A column in the sample table to group the samples on.

...

Arguments passed on to vegan::anosim

x

Data matrix or data frame in which rows are samples and columns are response variable(s), or a dissimilarity object or a symmetric square matrix of dissimilarities.

grouping

Factor for grouping observations.

permutations

a list of control values for the permutations as returned by the function how, or the number of permutations required, or a permutation matrix where each row gives the permuted indices.

distance

Choice of distance metric that measures the dissimilarity between two observations. See vegdist for options. This will be used if x was not a dissimilarity structure or a symmetric square matrix.

strata

An integer vector or factor specifying the strata for permutation. If supplied, observations are permuted only within the specified strata.

parallel

Number of parallel processes or a predefined socket cluster. With parallel = 1 uses ordinary, non-parallel processing.

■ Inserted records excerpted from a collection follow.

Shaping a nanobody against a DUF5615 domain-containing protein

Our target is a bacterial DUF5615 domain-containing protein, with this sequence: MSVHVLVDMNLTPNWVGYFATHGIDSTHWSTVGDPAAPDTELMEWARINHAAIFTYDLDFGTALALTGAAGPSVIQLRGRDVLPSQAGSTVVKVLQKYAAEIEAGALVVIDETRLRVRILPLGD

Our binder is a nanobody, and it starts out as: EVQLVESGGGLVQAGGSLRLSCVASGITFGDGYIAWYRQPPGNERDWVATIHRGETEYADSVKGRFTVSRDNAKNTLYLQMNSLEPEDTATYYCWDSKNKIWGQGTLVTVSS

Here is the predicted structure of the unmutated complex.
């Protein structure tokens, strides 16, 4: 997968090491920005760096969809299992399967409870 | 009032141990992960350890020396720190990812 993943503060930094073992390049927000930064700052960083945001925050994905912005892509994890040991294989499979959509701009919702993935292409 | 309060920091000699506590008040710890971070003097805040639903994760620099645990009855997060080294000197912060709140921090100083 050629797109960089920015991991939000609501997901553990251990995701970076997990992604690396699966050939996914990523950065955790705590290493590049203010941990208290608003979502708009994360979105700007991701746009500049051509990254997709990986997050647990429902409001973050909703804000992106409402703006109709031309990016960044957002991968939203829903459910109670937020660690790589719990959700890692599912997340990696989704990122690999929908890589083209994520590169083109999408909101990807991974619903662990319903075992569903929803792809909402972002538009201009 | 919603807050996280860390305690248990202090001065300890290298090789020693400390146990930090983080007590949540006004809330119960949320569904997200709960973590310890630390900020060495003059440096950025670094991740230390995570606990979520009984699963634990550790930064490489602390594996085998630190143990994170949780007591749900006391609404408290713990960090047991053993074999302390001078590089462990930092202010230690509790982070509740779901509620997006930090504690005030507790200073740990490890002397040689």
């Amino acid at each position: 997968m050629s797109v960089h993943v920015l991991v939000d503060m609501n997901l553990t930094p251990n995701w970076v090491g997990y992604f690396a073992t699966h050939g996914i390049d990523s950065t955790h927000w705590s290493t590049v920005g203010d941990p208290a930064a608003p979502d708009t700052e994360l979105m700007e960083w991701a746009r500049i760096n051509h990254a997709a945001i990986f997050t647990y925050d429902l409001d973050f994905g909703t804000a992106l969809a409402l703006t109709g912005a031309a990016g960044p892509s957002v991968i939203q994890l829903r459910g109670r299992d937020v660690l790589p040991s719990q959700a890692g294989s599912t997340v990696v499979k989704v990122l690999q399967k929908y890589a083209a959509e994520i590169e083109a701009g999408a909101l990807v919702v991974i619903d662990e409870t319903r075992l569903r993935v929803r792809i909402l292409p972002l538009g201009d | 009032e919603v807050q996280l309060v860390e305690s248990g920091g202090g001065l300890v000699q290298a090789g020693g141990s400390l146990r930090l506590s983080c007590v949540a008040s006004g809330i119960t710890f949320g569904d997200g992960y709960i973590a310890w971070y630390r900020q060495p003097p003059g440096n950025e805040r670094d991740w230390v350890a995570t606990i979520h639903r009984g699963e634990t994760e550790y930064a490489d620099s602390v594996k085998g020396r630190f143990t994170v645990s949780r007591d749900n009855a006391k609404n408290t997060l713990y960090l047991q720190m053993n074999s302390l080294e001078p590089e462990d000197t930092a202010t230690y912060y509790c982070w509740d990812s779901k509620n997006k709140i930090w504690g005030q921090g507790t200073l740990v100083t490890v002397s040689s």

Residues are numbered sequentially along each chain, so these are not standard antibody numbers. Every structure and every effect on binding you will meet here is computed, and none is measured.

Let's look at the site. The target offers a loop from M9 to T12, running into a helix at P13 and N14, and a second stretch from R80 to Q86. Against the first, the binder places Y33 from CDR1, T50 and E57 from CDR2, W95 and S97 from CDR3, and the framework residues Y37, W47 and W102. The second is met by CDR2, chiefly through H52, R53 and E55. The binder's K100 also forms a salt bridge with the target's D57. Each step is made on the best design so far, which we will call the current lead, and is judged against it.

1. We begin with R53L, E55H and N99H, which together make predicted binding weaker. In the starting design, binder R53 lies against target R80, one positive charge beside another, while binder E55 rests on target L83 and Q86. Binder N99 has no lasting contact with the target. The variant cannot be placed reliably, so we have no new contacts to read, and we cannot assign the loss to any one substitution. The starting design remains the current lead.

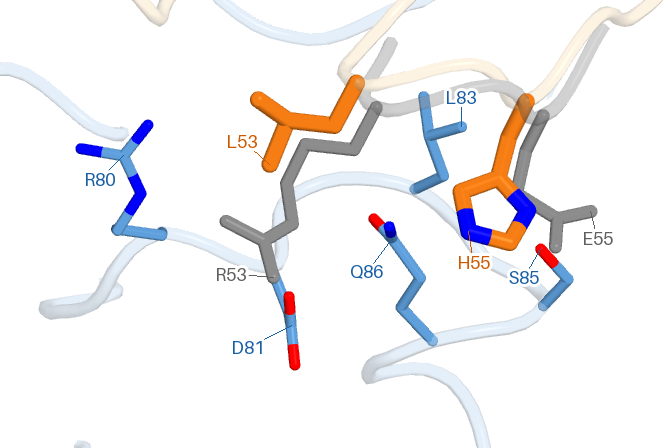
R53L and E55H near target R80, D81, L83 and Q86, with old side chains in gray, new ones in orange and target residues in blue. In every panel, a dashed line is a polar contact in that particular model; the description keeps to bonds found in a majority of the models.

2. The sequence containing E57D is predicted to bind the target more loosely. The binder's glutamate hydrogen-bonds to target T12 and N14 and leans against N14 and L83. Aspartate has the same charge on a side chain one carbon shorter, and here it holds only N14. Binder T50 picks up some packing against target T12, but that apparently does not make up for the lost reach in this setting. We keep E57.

The parallel processing is done with parallel package.

Value

an object of class "anosim"

Examples


perform_anosim(urt, method, dist = "jaccard")
#> Warning: Empty samples found, ignoring them in analysis
#> Warning: Removed 3 empty samples.
#> 
#> Call:
#> vegan::anosim(x = M, grouping = ta$samples %>% pull(!!group),      distance = "jaccard") 
#> Dissimilarity: jaccard 
#> 
#> ANOSIM statistic R: -0.05501 
#>       Significance: 0.827 
#> 
#> Permutation: free
#> Number of permutations: 999
#> 
# no statistical difference based on the method column
# (high significance value and R close to 0).